Dataset items:
□ □ □
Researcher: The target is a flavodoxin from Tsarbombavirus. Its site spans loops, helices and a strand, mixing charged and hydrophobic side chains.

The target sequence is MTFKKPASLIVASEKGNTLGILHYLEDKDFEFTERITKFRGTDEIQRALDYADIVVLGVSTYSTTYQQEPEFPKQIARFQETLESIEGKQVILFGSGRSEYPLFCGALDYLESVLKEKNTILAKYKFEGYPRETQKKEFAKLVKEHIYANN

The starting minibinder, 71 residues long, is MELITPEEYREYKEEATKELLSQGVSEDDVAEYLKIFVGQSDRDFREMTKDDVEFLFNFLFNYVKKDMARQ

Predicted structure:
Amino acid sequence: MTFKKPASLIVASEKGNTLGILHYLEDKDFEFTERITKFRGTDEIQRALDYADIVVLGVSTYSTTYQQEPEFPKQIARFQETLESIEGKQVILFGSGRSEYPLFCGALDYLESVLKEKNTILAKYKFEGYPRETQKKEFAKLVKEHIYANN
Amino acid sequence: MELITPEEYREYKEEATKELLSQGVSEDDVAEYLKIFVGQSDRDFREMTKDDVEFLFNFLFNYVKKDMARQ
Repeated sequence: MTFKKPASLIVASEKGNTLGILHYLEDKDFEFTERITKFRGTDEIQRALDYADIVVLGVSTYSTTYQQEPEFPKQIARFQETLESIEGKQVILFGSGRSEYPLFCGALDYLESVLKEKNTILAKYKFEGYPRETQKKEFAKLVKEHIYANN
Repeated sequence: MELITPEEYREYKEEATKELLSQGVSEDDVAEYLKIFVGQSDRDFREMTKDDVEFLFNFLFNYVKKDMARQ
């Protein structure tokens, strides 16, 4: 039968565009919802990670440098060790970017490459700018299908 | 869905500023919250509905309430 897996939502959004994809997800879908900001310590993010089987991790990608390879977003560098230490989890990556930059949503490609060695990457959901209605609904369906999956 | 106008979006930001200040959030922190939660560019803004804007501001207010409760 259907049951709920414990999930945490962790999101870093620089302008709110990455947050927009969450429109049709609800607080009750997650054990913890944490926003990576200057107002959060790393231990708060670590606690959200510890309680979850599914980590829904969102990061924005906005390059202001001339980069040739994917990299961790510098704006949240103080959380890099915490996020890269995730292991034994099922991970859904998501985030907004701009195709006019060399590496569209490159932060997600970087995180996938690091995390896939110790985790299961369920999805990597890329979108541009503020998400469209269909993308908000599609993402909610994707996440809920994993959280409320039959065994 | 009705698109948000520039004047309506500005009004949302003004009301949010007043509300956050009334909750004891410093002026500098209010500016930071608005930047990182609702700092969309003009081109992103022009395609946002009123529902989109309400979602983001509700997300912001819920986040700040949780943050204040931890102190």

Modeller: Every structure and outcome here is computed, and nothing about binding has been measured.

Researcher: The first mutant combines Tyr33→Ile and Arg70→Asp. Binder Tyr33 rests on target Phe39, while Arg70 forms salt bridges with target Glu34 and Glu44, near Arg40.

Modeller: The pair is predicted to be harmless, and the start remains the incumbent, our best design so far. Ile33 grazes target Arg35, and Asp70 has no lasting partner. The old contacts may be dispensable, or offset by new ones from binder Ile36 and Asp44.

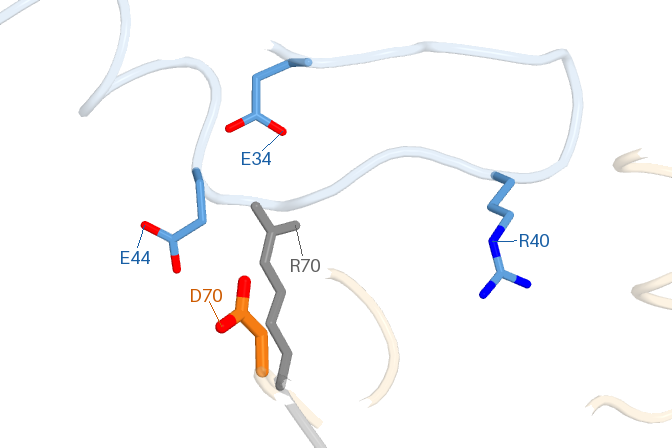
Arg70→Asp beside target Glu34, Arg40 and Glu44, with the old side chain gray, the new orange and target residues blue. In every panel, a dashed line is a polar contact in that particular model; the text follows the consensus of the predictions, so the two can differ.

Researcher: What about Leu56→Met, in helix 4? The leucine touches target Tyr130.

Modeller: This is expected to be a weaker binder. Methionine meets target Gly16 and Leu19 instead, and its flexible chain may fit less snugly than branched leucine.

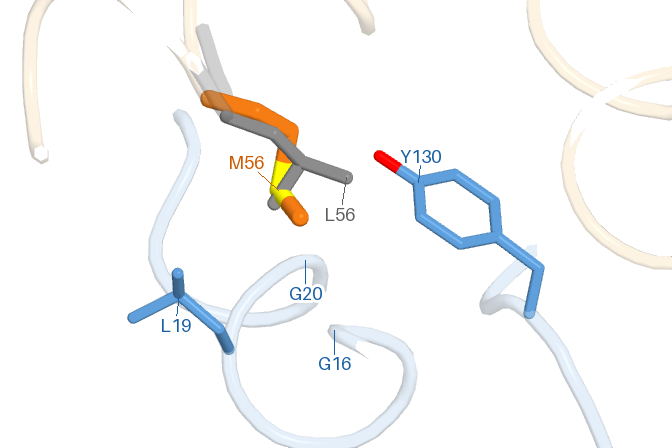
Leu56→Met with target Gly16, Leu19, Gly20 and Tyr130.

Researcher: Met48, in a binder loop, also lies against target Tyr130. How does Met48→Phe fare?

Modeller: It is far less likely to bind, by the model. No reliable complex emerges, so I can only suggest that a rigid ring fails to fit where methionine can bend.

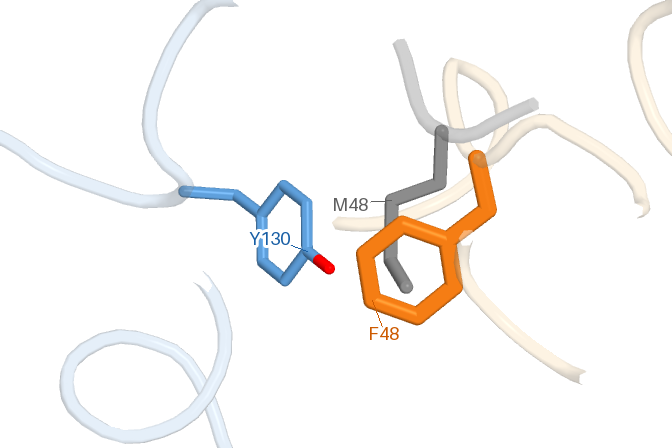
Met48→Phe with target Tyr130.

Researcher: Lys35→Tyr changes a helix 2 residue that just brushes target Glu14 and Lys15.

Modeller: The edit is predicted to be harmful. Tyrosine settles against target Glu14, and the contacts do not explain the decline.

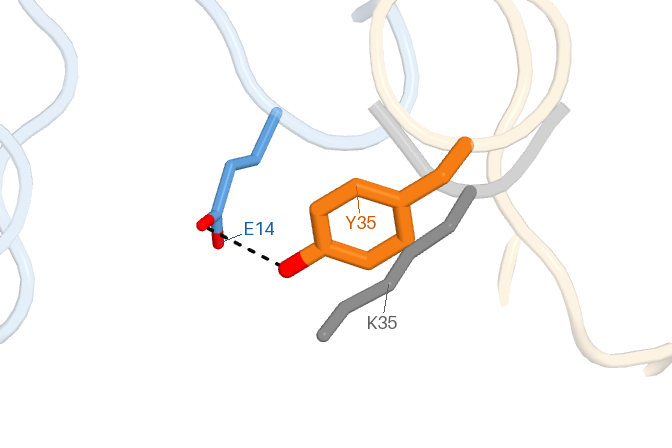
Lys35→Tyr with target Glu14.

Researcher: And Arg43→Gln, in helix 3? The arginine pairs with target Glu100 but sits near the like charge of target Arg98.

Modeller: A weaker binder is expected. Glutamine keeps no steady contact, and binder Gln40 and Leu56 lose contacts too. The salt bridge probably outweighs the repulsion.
□ □ □
Task item
Copy out the lines of the records above in which the string "contacts" appears.

Exercise result
Modeller: The pair is predicted to be harmless, and the start remains the incumbent, our best design so far. Ile33 grazes target Arg35, and Asp70 has no lasting partner. The old contacts may be dispensable, or offset by new ones from binder Ile36 and Asp44.
Modeller: The edit is predicted to be harmful. Tyrosine settles against target Glu14, and the contacts do not explain the decline.
Modeller: A weaker binder is expected. Glutamine keeps no steady contact, and binder Gln40 and Leu56 lose contacts too. The salt bridge probably outweighs the repulsion.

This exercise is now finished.